# TASK
Whenever the word "patch" appears in a line of the data below, copy that line.

# DATA PROVIDED
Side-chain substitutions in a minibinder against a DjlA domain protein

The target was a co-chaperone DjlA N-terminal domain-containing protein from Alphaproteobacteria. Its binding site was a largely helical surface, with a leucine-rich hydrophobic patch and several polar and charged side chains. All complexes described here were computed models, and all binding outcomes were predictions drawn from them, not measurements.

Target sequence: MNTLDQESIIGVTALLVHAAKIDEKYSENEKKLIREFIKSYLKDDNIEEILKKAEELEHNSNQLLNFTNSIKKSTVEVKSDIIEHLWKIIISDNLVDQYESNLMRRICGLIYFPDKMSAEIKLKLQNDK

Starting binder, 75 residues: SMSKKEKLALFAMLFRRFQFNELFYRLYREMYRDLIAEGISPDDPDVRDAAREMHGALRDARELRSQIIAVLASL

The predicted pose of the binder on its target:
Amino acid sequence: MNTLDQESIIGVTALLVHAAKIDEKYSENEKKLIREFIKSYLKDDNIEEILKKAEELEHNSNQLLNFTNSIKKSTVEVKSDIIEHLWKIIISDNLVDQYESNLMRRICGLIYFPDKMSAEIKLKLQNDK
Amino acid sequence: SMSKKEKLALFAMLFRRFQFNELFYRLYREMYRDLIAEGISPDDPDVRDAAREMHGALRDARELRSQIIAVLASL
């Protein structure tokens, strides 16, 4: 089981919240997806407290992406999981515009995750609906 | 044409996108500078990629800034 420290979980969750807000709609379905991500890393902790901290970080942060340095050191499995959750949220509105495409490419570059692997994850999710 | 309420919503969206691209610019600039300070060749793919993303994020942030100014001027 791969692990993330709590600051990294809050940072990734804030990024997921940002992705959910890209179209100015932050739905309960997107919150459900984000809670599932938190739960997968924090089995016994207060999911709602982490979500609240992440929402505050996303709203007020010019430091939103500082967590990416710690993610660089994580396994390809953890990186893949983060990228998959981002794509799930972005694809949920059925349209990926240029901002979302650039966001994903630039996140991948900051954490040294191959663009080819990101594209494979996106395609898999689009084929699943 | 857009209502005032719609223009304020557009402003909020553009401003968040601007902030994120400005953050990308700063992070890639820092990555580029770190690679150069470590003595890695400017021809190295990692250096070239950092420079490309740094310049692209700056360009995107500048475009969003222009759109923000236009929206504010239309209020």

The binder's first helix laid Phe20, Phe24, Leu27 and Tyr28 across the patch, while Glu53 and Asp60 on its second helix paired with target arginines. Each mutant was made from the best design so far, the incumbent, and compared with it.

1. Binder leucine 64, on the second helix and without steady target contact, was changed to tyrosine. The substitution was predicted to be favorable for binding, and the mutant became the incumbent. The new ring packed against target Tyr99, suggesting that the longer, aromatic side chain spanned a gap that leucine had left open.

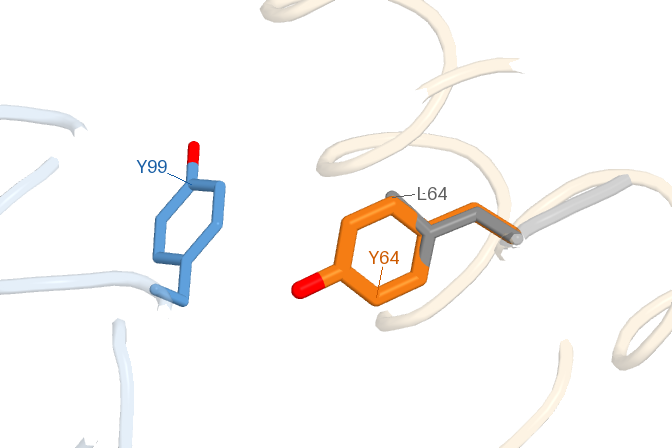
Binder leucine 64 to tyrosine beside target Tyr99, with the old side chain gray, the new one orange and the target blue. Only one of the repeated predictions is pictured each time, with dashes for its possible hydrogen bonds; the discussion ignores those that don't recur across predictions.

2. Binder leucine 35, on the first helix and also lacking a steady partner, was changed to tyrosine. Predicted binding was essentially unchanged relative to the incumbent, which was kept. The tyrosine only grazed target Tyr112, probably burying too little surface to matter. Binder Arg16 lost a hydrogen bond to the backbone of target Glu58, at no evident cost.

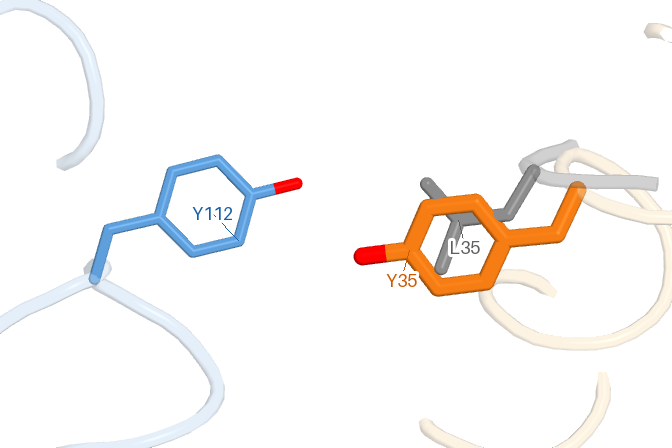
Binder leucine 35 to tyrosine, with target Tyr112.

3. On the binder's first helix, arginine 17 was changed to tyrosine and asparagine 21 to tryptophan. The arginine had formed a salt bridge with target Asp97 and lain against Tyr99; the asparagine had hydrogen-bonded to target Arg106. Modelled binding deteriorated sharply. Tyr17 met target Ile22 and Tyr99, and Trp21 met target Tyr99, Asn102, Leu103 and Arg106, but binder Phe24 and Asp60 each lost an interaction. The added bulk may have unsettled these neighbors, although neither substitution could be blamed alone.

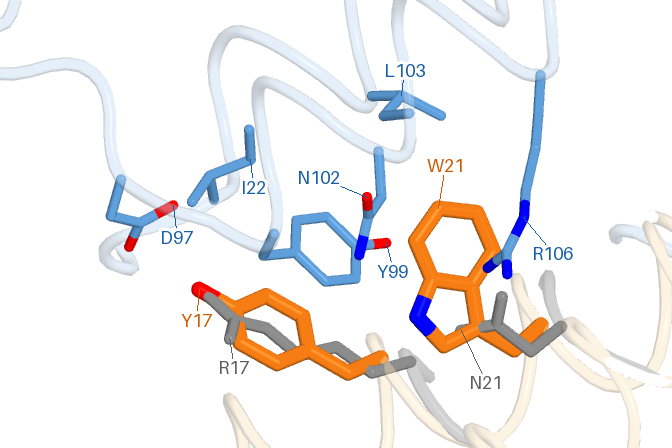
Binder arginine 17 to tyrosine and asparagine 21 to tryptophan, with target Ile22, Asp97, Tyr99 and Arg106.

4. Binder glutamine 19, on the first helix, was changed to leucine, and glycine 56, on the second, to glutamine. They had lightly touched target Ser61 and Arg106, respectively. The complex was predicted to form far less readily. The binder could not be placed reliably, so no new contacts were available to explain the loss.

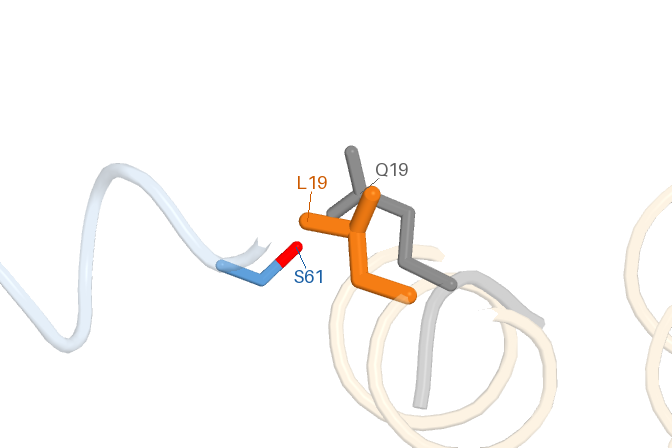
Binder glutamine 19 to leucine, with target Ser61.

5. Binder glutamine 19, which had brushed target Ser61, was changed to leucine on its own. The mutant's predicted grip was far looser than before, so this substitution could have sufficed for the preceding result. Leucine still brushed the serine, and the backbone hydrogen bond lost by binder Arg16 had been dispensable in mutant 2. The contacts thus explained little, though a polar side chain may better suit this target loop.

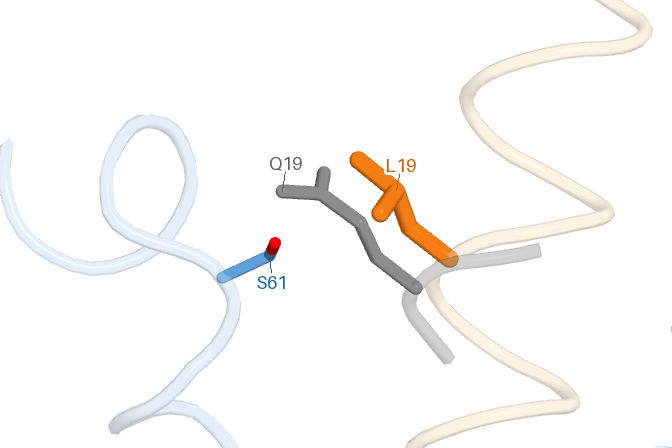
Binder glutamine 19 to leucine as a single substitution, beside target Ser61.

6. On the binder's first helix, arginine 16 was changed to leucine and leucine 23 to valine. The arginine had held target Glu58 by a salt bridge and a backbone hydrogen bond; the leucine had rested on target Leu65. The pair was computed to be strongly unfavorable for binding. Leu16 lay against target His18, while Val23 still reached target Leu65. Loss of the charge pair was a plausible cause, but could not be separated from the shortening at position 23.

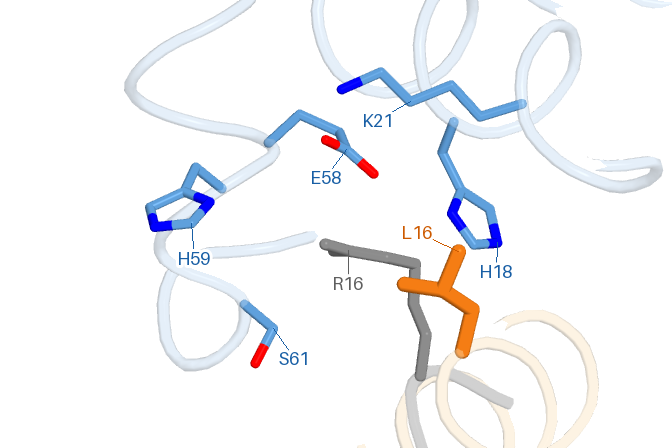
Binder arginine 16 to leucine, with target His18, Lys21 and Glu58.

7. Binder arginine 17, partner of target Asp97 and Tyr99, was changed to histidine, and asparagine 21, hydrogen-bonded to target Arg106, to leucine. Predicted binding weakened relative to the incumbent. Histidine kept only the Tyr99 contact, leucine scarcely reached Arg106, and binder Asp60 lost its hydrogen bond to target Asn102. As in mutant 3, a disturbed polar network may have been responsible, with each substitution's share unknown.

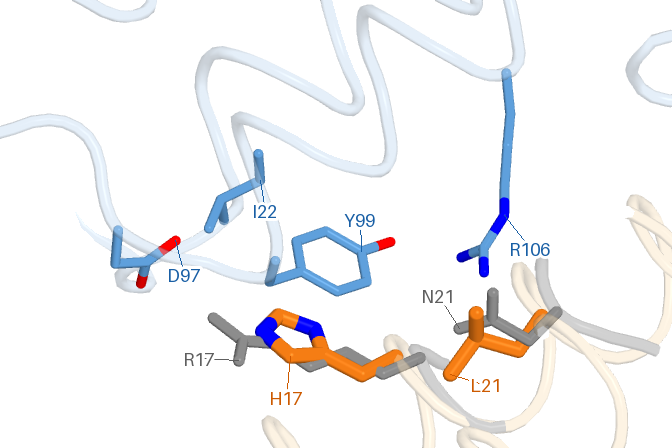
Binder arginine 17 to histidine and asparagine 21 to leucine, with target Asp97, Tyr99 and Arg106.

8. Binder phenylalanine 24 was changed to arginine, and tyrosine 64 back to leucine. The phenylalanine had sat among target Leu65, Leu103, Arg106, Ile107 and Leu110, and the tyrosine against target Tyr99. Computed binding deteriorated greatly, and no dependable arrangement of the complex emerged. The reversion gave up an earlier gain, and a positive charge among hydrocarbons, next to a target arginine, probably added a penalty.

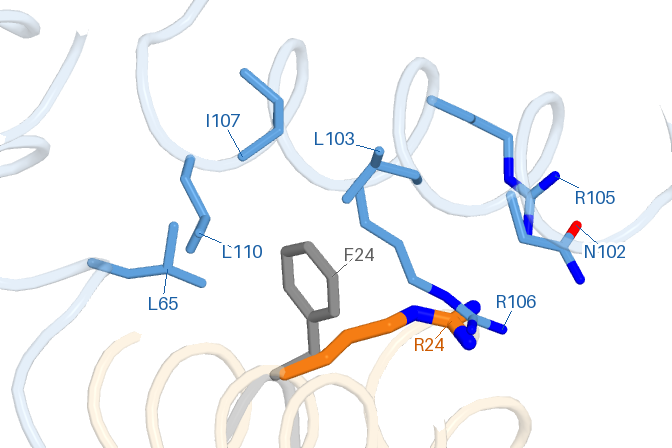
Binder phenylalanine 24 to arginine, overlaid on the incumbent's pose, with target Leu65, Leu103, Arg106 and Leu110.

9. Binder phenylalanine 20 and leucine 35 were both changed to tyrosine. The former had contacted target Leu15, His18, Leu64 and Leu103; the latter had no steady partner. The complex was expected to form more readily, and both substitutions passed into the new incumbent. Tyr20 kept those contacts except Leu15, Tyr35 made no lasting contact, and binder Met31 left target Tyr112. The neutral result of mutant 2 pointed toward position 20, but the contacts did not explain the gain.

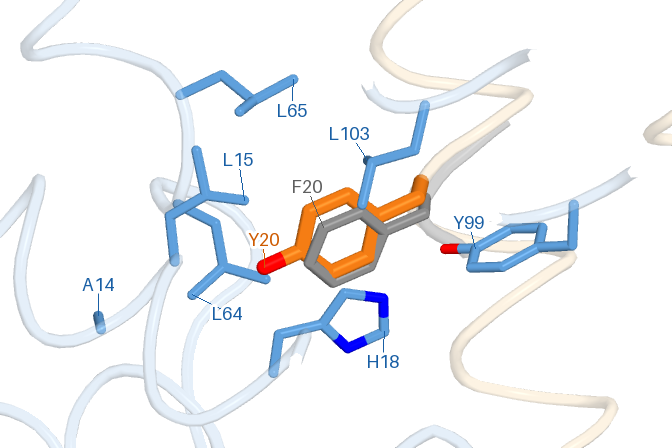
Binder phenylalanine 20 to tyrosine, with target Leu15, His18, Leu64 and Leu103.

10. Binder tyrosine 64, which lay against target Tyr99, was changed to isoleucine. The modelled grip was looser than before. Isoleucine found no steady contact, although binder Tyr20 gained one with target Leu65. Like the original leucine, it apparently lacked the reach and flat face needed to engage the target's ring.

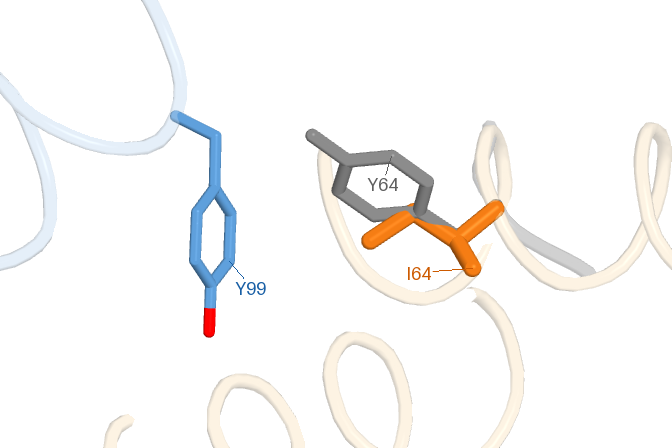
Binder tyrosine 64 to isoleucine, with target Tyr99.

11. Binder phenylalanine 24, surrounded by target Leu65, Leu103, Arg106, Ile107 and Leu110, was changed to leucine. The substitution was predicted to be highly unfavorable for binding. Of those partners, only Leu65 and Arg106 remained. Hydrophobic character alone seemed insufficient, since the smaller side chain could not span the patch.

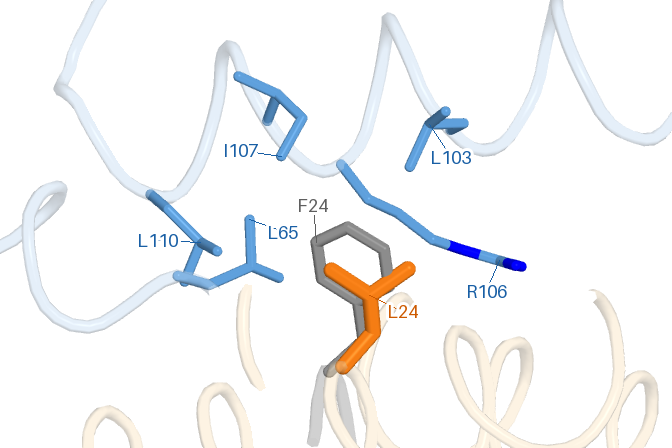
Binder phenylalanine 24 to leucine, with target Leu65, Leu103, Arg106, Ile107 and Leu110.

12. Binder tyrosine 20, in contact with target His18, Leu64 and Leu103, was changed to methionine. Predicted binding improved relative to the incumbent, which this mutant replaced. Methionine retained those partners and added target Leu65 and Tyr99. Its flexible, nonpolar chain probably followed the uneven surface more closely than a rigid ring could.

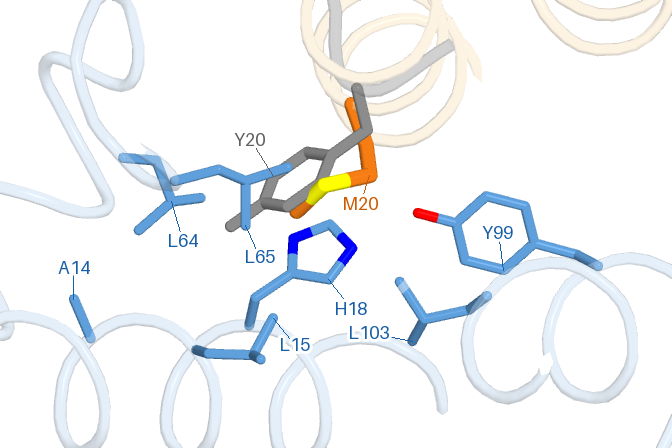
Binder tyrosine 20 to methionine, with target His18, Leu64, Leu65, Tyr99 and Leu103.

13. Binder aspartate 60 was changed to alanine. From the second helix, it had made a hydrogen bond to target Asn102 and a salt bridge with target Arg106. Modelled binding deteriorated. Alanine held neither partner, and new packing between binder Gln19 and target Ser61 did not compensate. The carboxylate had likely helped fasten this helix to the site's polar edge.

# REPLY
The target was a co-chaperone DjlA N-terminal domain-containing protein from Alphaproteobacteria. Its binding site was a largely helical surface, with a leucine-rich hydrophobic patch and several polar and charged side chains. All complexes described here were computed models, and all binding outcomes were predictions drawn from them, not measurements.
The binder's first helix laid Phe20, Phe24, Leu27 and Tyr28 across the patch, while Glu53 and Asp60 on its second helix paired with target arginines. Each mutant was made from the best design so far, the incumbent, and compared with it.
11. Binder phenylalanine 24, surrounded by target Leu65, Leu103, Arg106, Ile107 and Leu110, was changed to leucine. The substitution was predicted to be highly unfavorable for binding. Of those partners, only Leu65 and Arg106 remained. Hydrophobic character alone seemed insufficient, since the smaller side chain could not span the patch.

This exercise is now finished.